Okay, great. I wanted to circle back to the commentary around the legal activity and maybe some of the things that are taking place there. Are you getting any sense that maybe any of the law firms that you work with are making sort of any changes as to sort of what they're looking for, or is it too early to sort of see any meaningful differences in how they're handling what they're seeing as far as the ultimate throughput through the courts?
Yeah, we haven't seen a shift in terms of demand coming out from the law firms. The communications that we've enjoyed with them, again, is more of a continuation of the trends that we've seen over the last several quarters.
Okay, great. And then the last thing I was sort of curious about with the hiring pickup that you have in mind already for the remainder of the year, which is certainly encouraging and certainly indicates plans to continue to invest going forward. I was thinking about whether or not there are any particular practice areas that are a little tougher to recruit for than others. And I'm thinking more along the lines of sort of the younger recruits coming in as opposed to the seasoned folks, if there are any shortages out there that we should be thinking about.

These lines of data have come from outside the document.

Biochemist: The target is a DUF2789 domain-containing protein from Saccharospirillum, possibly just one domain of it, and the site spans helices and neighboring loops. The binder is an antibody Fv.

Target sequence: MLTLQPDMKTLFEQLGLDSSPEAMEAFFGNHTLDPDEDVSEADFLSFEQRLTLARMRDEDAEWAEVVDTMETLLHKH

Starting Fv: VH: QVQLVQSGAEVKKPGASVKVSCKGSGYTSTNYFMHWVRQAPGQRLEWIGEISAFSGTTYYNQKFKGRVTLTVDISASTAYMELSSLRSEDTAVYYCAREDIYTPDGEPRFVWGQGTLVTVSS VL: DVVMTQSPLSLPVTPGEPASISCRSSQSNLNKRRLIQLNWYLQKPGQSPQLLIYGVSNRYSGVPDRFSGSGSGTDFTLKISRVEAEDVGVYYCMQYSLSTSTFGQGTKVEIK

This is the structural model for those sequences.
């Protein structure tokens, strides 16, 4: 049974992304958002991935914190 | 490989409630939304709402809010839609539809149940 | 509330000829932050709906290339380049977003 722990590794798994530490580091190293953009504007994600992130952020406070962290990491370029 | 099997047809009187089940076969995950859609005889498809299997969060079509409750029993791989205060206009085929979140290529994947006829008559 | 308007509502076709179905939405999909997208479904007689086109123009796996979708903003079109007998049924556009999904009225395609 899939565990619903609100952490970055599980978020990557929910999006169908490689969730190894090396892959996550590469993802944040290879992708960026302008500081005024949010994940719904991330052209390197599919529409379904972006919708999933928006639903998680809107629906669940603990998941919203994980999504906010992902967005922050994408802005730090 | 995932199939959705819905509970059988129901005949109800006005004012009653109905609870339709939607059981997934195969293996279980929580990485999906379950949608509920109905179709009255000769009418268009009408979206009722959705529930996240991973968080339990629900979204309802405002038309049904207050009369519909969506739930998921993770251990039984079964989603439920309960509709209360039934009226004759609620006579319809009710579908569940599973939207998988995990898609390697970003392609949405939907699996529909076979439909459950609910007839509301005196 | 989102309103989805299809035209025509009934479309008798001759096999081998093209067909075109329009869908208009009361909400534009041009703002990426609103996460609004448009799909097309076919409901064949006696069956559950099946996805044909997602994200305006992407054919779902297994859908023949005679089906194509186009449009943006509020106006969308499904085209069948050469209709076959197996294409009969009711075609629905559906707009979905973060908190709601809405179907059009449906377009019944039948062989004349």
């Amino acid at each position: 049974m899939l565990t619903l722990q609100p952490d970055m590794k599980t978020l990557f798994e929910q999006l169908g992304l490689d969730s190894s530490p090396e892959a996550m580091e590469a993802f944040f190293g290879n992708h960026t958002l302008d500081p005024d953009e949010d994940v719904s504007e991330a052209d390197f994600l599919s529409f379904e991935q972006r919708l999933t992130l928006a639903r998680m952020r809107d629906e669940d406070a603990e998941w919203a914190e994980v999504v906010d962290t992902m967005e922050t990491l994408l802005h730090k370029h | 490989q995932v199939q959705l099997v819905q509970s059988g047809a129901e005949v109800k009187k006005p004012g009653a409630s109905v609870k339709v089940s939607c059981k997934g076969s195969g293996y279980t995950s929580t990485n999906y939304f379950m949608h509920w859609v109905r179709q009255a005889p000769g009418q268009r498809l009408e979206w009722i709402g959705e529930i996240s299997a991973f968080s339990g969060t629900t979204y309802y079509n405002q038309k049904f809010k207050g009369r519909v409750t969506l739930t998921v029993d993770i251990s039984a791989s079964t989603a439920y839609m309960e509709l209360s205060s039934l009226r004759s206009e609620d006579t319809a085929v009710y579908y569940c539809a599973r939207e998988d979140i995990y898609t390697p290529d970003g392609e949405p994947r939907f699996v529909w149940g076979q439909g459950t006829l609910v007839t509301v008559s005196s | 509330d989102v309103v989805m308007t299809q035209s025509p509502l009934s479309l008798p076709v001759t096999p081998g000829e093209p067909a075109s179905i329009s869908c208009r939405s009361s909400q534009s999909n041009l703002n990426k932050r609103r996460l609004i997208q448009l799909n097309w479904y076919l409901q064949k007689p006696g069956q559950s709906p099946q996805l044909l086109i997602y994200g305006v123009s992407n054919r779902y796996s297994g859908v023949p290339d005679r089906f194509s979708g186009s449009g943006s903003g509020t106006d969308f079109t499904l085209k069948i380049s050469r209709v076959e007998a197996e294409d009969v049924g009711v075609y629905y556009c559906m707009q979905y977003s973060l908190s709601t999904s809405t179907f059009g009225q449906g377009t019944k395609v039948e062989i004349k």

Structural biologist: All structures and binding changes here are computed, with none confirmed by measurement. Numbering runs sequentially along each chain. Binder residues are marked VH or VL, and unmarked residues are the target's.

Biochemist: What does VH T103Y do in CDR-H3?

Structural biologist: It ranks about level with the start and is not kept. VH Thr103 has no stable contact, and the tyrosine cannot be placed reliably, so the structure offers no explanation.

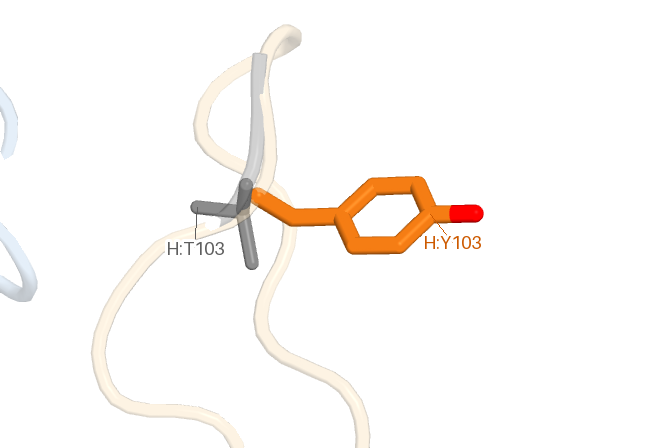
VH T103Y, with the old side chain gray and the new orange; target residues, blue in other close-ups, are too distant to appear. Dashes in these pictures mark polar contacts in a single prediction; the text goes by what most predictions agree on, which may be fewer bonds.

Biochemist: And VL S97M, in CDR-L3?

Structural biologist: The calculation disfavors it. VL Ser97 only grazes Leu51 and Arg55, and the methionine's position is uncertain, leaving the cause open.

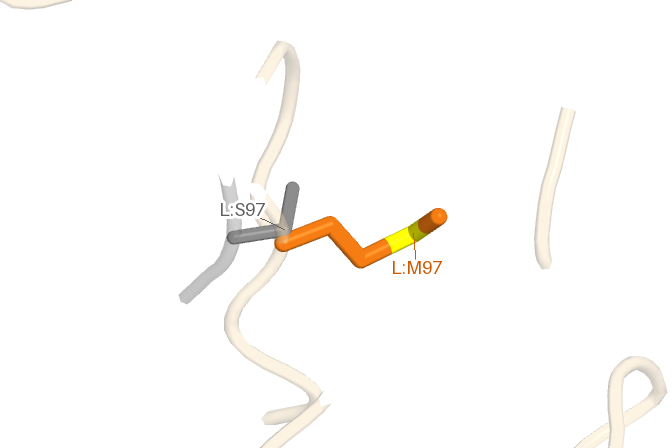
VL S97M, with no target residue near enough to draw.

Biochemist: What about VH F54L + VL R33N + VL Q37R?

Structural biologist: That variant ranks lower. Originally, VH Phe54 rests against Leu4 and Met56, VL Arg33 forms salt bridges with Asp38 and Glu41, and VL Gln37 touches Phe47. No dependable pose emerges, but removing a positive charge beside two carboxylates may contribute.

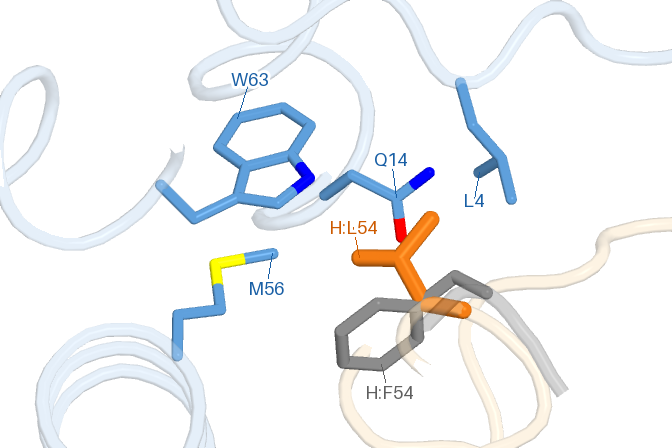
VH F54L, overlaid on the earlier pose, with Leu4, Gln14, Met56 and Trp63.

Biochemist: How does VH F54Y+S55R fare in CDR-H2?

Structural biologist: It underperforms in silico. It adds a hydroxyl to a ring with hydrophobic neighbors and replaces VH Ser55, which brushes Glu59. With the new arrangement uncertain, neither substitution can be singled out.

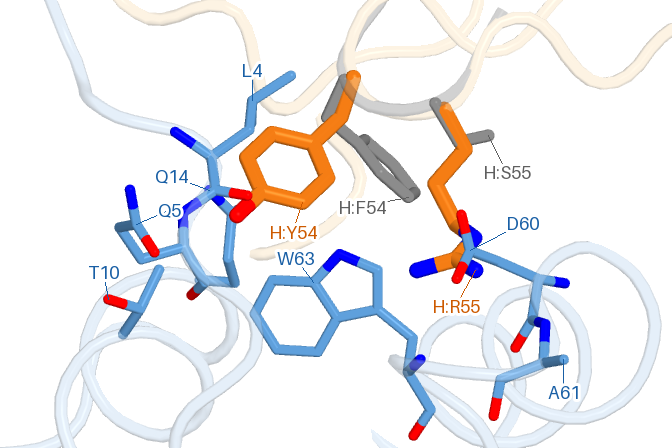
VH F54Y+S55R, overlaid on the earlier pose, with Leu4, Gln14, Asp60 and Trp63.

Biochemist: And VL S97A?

It's been really challenging recruiting at all different levels. But I guess the good news is that it's always challenging to recruit at CRA because if you truly want to hire the best and brightest recruits, which is always our aspiration at CRA, there's going to be a lot of competition for that labor, whether they're from our university hires for undergraduate talent or whether they're in the secondary market for more seasoned professionals. There's lots of competition, so you always have to be economically viable to those individuals, and you have to be a home that they can see themselves flourishing in. So I wouldn't say I'm seeing an increase in demand in any one sector of our recruiting. Yes, we have seen higher attrition rates than we have in the past. But to date, we are largely able to offset that with new hires.
It's very encouraging. Thank you very much. Thank you, Mark.
We have reached the end of the question and answer session. I would now like to turn the call back over to Paul Malley for closing comments.
Again, thanks to everyone for joining us today. We appreciate your time and your interest in CRA. We will be participating in virtual meetings with investors in the coming months, and we look forward to updating you on our progress on our third quarter call. With that, that concludes today's call. Be well, everyone. Thank you.
This concludes today's conference. You may disconnect your lines at this time and we thank you for your participation.